The inclusion of provisions for no-fault removals, on the other hand, and indeed the implementation of such terms, might play a greater role than in previous years if LPs are seeking more control and security amid financial uncertainty, suggests Veith. "I would expect that no-fault investor protection rights, removal or termination will have more practical impact as a means of putting leverage on the GP. If that happens, we might see changes to those terms in the future. We have very limited experience so far in those provisions: in 20 years, I have only seen three or four cases where the no-fault removal right has been exercised or threatened to be exercised to put on leverage.
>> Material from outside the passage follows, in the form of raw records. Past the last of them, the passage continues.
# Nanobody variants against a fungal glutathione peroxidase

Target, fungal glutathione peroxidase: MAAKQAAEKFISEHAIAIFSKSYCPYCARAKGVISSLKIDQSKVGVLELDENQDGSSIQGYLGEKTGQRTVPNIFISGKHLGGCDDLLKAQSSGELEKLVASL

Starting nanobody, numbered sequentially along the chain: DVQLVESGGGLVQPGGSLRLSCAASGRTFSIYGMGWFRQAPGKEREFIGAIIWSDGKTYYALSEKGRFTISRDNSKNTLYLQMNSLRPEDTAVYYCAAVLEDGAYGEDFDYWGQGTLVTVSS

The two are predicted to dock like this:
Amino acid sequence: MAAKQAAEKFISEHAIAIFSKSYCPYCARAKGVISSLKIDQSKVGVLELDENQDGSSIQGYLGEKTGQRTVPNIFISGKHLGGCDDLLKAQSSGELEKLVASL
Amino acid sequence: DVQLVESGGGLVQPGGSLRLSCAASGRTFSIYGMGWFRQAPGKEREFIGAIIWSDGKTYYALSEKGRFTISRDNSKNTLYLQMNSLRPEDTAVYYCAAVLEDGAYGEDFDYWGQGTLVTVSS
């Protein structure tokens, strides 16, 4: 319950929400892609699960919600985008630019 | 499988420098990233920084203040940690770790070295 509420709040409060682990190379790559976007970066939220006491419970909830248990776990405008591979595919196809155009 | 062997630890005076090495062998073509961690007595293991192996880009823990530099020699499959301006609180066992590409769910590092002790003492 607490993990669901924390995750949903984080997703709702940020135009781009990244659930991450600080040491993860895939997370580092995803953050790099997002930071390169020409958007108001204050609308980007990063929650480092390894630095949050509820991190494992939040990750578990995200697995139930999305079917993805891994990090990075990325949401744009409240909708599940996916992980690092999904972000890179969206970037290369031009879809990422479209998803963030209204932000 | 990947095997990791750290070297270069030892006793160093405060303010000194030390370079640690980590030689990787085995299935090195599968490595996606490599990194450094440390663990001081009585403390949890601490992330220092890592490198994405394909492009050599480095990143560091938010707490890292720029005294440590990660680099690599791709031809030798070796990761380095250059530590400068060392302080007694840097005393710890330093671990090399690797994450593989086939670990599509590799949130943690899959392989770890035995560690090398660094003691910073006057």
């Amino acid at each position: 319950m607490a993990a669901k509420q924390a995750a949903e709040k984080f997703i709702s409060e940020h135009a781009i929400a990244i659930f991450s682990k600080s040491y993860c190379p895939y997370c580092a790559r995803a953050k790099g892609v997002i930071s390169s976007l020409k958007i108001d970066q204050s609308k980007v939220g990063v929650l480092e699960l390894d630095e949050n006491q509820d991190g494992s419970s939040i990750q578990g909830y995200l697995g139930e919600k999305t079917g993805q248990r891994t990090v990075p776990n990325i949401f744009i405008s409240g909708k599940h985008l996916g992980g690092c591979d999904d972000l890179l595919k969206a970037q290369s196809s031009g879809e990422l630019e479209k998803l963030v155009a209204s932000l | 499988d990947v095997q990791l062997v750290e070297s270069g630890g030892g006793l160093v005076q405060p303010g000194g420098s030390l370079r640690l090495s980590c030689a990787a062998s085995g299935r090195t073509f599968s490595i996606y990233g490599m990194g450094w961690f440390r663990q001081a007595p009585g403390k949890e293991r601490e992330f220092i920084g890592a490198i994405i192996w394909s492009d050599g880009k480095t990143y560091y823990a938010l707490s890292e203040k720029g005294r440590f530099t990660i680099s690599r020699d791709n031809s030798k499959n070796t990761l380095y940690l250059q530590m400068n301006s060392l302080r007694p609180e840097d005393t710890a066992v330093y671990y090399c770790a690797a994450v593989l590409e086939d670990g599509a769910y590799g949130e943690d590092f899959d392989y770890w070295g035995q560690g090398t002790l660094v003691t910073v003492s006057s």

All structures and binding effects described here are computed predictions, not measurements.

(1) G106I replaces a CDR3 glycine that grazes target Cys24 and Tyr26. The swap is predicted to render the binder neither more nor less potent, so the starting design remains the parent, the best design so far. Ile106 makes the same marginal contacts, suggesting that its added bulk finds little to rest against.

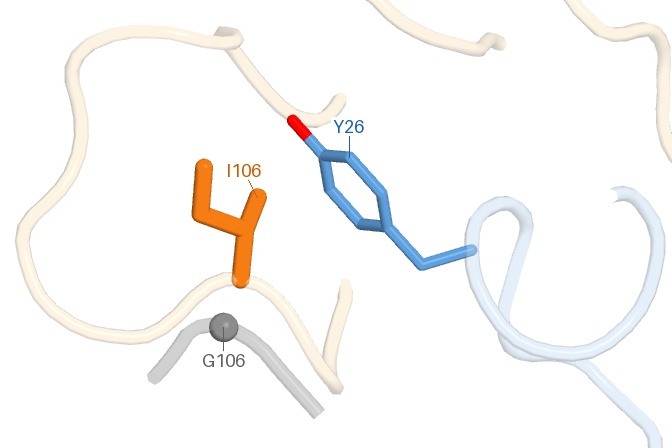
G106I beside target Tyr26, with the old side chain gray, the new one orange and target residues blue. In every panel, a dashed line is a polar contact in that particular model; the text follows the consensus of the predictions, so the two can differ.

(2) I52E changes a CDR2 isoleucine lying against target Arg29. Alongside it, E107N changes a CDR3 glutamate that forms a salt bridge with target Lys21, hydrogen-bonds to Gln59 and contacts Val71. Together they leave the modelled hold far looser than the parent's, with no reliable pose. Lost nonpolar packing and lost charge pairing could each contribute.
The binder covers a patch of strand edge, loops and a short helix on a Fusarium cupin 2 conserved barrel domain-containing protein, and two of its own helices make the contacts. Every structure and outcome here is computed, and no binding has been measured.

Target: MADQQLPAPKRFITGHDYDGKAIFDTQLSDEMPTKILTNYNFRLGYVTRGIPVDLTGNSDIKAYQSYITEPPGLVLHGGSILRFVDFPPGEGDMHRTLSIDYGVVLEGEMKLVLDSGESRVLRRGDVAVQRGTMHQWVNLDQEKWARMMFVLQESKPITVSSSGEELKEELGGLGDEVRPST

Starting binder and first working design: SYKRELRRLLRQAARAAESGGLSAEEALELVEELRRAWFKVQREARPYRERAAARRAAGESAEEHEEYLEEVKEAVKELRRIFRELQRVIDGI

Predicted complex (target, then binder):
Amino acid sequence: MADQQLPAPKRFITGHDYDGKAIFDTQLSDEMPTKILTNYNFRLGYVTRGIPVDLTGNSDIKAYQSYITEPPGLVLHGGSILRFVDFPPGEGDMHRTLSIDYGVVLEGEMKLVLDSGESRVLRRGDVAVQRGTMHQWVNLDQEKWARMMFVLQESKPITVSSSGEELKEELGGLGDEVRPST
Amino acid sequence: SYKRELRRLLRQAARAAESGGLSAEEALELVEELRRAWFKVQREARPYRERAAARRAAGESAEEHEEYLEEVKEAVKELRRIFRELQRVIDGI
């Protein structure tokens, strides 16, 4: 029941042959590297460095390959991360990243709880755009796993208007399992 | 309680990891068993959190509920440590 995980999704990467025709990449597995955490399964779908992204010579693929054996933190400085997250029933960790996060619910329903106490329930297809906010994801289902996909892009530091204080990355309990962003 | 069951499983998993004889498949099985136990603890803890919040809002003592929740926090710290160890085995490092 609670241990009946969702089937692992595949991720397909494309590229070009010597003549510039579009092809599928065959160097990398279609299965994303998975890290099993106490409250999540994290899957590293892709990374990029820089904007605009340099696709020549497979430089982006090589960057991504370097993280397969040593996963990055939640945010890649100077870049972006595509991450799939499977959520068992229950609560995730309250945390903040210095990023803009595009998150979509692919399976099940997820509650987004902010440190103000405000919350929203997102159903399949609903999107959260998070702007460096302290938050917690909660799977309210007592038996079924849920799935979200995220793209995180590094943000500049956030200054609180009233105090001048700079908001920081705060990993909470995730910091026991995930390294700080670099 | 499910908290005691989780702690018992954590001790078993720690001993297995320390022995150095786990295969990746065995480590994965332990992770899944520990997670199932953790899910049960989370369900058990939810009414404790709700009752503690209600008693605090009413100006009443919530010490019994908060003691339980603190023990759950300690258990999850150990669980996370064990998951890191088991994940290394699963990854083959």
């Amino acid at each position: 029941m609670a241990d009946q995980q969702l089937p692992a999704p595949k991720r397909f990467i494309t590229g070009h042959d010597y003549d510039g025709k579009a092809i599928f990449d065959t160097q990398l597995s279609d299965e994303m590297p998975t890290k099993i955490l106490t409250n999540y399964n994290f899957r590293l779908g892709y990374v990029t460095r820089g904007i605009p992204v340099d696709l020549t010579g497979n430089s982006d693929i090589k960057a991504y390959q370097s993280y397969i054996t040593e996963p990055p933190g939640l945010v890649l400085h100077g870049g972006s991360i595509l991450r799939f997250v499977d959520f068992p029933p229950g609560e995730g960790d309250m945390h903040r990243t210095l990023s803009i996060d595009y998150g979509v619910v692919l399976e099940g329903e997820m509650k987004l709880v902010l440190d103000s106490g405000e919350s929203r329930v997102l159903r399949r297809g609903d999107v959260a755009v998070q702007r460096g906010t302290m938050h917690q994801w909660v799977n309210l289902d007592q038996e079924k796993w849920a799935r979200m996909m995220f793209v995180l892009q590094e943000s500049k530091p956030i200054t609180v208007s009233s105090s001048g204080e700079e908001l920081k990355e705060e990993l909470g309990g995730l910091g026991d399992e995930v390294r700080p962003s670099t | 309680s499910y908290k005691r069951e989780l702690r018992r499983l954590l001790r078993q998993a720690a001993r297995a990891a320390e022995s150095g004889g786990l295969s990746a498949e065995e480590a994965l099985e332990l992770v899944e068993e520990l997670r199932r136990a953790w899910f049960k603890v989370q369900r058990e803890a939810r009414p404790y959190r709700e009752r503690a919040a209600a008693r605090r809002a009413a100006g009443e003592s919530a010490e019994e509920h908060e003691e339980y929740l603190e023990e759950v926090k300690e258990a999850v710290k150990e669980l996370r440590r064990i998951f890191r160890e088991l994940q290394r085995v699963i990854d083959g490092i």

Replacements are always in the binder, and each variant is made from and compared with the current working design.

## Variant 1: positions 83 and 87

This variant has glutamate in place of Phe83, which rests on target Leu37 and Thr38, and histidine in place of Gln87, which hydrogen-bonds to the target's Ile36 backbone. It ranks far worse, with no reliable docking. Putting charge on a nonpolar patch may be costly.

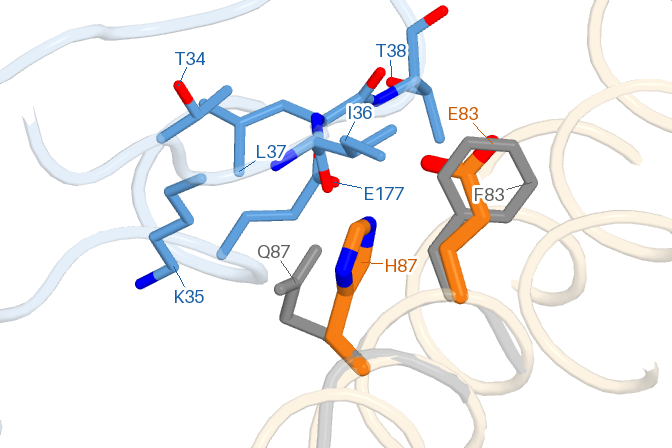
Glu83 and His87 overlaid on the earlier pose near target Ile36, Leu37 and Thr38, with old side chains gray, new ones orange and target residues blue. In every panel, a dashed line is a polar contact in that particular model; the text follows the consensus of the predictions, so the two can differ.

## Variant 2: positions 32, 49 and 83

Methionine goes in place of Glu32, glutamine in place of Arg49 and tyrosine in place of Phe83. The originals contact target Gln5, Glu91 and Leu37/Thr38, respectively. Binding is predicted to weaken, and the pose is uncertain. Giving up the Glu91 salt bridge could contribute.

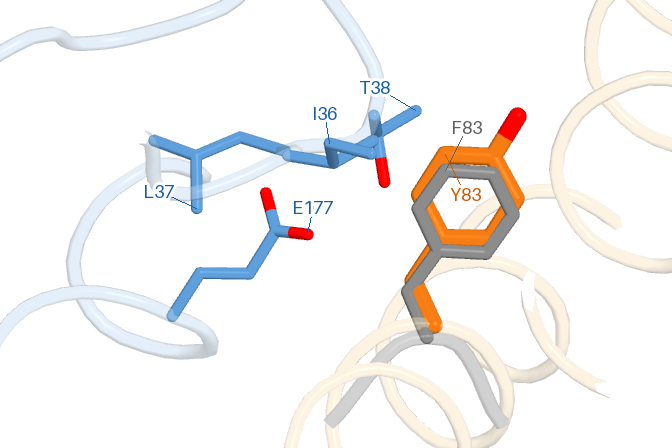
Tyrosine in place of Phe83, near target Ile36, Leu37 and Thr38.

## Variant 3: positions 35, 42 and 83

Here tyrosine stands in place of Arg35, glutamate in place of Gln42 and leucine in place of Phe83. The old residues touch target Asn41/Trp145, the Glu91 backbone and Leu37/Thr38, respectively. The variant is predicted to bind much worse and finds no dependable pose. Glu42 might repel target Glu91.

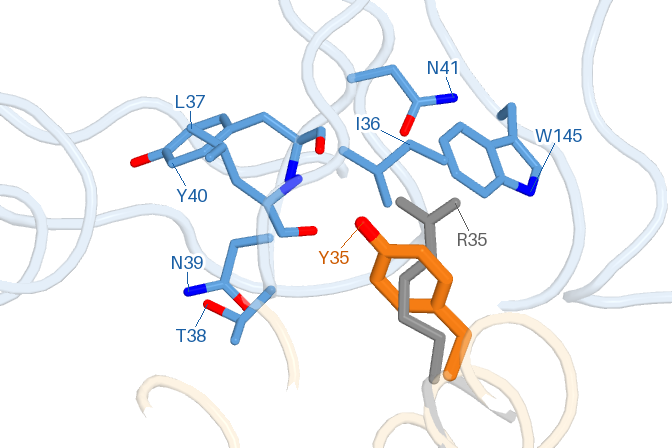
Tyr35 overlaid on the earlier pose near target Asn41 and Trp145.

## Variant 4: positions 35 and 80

It has almost no practical relevance, which will make GPs quite relaxed; but if LPs use this in this crisis, where it's not down to GP mismanagement or the investor's fault, then there might have a different view on those provisions in the future."

Long-term commitment
However, the consequences of GP removals can be dire for GP and LP relationships, and the market players with whom Unquote spoke do not expect these to be used extensively. In fact, LP and GP communication will be key as the market recovers from the crisis. Coller Capital's latest private equity barometer provided an early indicator that the market is doing well in this regard. It revealed that four fifths of LPs are currently satisfied with GP transparency, compared with 39% in the same period in 2012 and 40% in 2009.

"Most GPs have really been making an effort to manage communications much better in this crisis, to speak to LPs a lot more and to increase transparency and trust," says Monument's Adam. "In the last downturn, it seemed there was a lot less transparency, and GPs wanted to be left alone to fix and sort it out. But communication improves the relationship with the LP and it makes them less likely to panic if they know what's going on."

Communication will also be vital in the expected wave of fund restructurings, continuity vehicles and extensions that could come in the wake of the crisis, although longer holding periods were already an emerging trend pre-crisis. Says Brozyniak: "We can expect a lot more restructuring and stapled transactions, and fund mergers. It is important for the managers to consider if any such restructuring or merger would require an adequately high level of investor consent."

"Some GPs have already requested consent from their investors to extend the investment period, and in one way or another this has happened in the past, including in the crisis in 2008," says KWM's Rodríguez, noting that this will affect management fees. "It's normal for LPs to accept this, but with a reduction in management fee; for example, the fee will no longer be calculated on total commitments, but with a different formula. If a GP is asking for an extension as they need liquidity for the portfolio, they are putting on the table that they are in a bit of trouble and need more time, and there the LPs can ask to have an adjustment for everyone and reduce management fees."

Brozyniak says LPs will also step up their due diligence process, not only if a fund's investment period is extended due to complications arising from the coronavirus crisis, but also due to the significant impact of the coronavirus crisis on the GP's portfolio companies. "There is more scrutiny on the terms of the investments, including financial, operational and legal due diligence, and the investors are more sophisticated and more vocal. There is more debate on the GP/LP balance and focus on real alignment of interests."